C. Aggregate Exposure
1.
Dietary exposure
. The chronic reference dose (cRfD) and the acute reference dose (aRfD) of 0.05 mg/kg bw and 1.65 mg/kg bw, respectively, were used to assess chronic and acute dietary exposure. ISAGRO has conducted Tier 1 chronic and acute risk assessments which indicate that the highest chronic and acute exposure estimates never exceed 0.13% and 0.01% (at the 95
th
percentile of exposure) for the chronic and acute RFDs, respectively.
i.
Food
. The chronic reference dose (cRfD) and the acute reference dose (aRfD) of 0.05 mg/kg bw and 1.65 mg/kg bw, respectively, were used to assess chronic and acute dietary exposure. ISAGRO has conducted Tier 1 chronic and acute risk assessments which indicate that the highest chronic and acute exposure estimates never exceed 0.13% and 0.01% (at the 95
th
percentile of exposure) for the chronic and acute RFDs, respectively.
ii.
Drinking water
. For drinking water, the FIRST model (FQPA Index Reservoir Screening Tool) was used to conservatively estimate concentrations of orthosulfamuron in surface water. The chronic and acute drinking water estimated concentrations (DWECs) estimated with the FIRST model were 0.35 ppb (chronic) and 4.8 ppb (acute). These compare very favorably to the lowest drinking water level of comparison (DWLOC) values of 500 ppb (chronic) and 16,498 ppb (acute).
2.
Non-dietary exposure
. Orthosulfamuron is currently not registered for use on any residential non-food site. Therefore, residential exposure to orthosulfamuron residues will be through dietary exposure only.
D. Cumulative Effects
There is no information currently available to indicate that toxic effects produced by orthosulfamuron are cumulative with those of any other compound.
E. Safety Determination
1.
U.S. population
. Based on the conservative exposure assumptions described above and on the completeness of the toxicology database, it can be concluded that total aggregate exposure from food and water to the U.S. population and all evaluated population subgroups from orthosulfamuron from all proposed uses will be well below the chronic and acute RfDs. EPA generally has no concerns for estimated exposures below 100% of the RfD, since the RfD represents the level at or below which daily aggregate exposure will not pose an appreciable risk to human health. Thus, ISAGRO believes it can be concluded that there is reasonable certainty that no harm will result from aggregate exposure to orthosulfamuron residues.
2.
Infants and children
. In assessing the potential for additional sensitivity of infants and children to residues of orthosulfamuron, the data from developmental toxicity studies in both the rat and rabbit and a two generation reproduction study in rats have been considered. The developmental toxicity studies evaluate potential adverse effects on the developing animal resulting from pesticide exposure to the mother during prenatal development. The reproduction study evaluates effects from exposure to the pesticide on the reproductive capability of mating animals through two generations, as well as any observed systemic toxicity.
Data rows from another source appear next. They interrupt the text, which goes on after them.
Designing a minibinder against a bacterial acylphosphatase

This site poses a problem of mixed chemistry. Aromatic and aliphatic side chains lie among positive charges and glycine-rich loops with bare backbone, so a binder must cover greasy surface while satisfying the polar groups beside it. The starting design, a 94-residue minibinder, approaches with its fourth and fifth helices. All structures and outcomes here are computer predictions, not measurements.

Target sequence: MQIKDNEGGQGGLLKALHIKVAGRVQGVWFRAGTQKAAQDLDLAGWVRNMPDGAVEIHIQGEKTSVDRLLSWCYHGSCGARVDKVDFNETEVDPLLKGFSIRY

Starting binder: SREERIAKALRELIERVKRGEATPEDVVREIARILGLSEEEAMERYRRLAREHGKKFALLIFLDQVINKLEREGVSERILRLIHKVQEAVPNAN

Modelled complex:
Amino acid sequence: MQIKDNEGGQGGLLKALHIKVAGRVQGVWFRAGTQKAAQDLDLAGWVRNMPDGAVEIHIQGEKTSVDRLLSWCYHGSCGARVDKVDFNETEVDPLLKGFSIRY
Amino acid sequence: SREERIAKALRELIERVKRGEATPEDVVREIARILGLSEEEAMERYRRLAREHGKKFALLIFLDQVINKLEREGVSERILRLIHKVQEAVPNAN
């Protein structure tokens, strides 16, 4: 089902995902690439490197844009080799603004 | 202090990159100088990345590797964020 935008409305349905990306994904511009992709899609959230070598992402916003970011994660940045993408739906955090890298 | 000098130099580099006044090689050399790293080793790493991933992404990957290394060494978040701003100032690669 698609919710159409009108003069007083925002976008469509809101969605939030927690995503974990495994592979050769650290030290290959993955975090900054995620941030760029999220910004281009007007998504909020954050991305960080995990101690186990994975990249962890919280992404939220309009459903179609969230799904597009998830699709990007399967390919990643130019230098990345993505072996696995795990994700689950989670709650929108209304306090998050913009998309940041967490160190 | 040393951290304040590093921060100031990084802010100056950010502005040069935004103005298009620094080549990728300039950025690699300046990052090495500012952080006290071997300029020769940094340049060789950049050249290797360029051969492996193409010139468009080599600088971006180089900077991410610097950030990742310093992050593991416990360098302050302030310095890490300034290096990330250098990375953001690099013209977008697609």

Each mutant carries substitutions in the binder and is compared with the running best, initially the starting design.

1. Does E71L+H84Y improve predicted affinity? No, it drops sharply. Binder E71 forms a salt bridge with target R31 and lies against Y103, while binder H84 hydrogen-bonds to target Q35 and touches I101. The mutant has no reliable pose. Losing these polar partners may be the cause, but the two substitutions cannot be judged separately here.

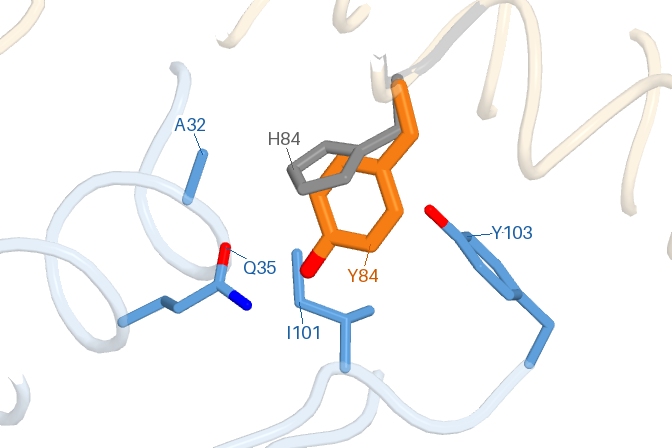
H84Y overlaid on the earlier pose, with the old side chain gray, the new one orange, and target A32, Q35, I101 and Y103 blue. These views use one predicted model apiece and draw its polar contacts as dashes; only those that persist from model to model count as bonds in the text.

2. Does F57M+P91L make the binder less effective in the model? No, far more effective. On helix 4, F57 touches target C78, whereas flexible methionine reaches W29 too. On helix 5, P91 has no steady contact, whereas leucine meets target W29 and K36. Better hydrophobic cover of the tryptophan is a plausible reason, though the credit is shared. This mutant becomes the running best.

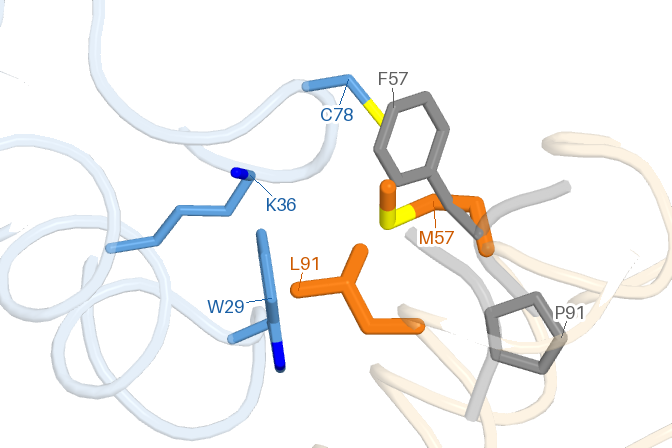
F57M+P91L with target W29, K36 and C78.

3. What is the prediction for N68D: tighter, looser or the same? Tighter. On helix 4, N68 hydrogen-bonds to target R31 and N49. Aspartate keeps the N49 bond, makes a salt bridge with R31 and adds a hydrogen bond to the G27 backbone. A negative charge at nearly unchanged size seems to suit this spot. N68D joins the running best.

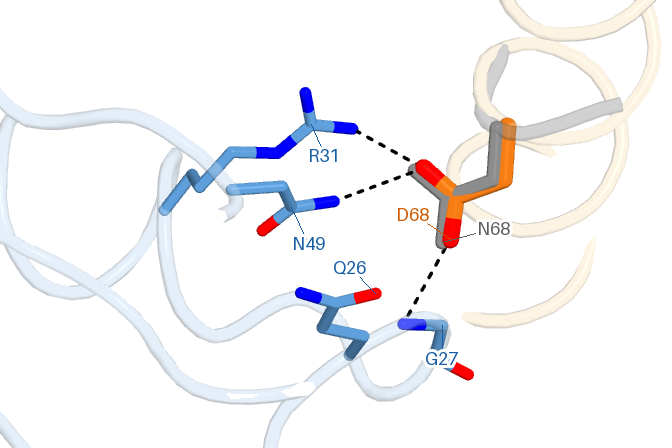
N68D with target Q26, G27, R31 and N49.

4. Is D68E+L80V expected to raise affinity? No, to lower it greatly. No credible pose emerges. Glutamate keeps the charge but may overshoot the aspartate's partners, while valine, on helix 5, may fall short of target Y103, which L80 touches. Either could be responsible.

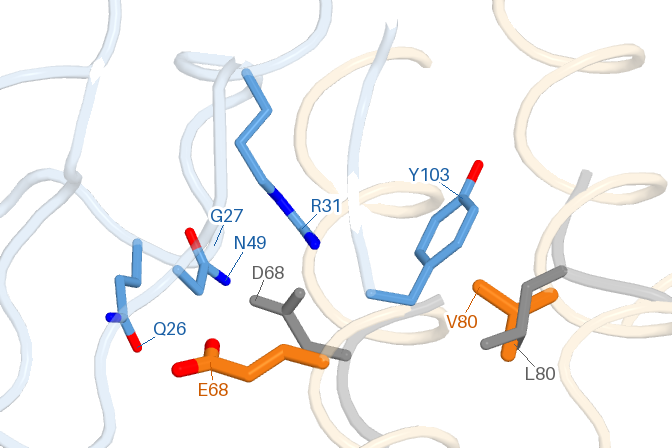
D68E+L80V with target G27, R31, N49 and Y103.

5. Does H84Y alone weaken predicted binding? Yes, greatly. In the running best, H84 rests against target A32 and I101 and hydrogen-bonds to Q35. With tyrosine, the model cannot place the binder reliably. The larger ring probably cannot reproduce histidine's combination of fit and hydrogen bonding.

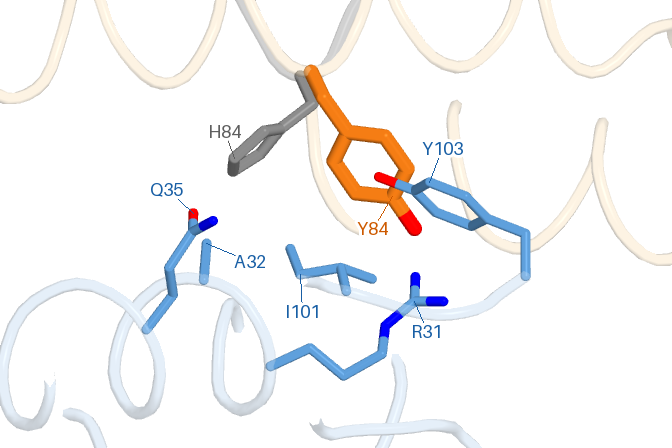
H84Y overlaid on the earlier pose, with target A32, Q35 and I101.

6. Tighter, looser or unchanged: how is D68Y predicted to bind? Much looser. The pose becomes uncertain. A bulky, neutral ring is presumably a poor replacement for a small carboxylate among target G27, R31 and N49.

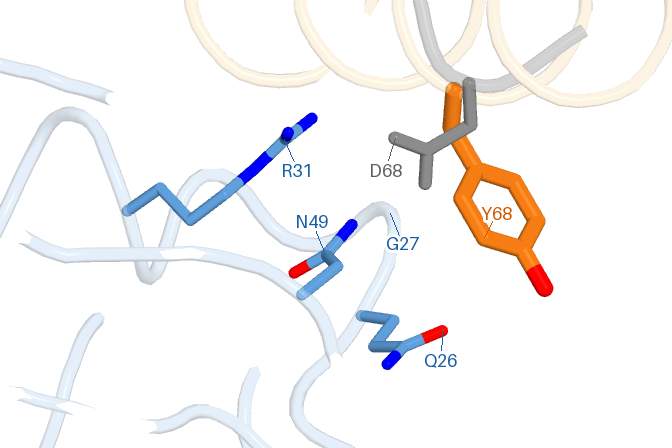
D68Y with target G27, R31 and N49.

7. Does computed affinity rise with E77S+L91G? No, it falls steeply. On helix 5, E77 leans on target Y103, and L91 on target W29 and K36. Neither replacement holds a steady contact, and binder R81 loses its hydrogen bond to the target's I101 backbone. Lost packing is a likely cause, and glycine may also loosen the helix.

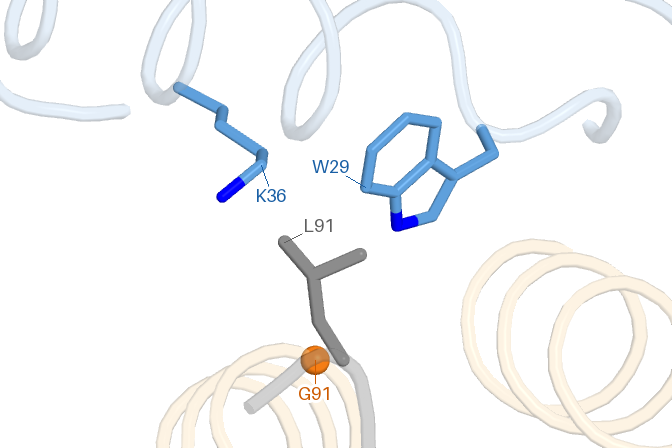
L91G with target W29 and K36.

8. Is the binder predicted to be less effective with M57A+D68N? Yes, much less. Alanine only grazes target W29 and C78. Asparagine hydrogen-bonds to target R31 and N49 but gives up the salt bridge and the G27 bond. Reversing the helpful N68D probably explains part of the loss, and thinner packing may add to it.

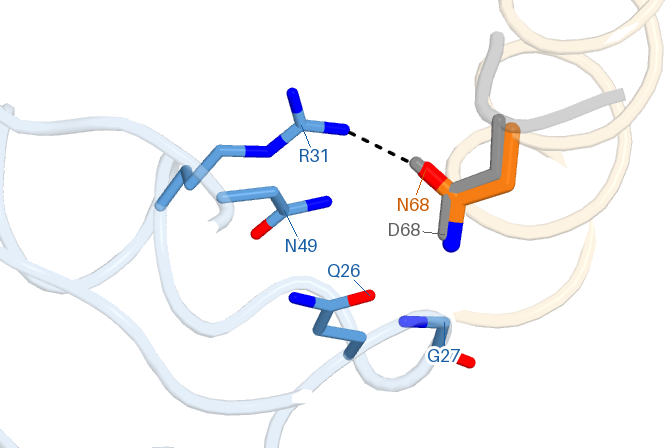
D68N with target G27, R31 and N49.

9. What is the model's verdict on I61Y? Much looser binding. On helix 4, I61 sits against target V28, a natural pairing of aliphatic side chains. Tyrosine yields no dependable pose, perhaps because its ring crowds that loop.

Since none of the studies indicate the offspring to be more sensitive and all effects were secondary to severe maternal toxicity, ISAGRO believes that infants and children are protected and that an additional uncertainty factor for infants and children is not warranted.
F. International Tolerances
No CODEX maximum residue levels (MRL's) have been established for residues of orthosulfamuron on any crops at this time.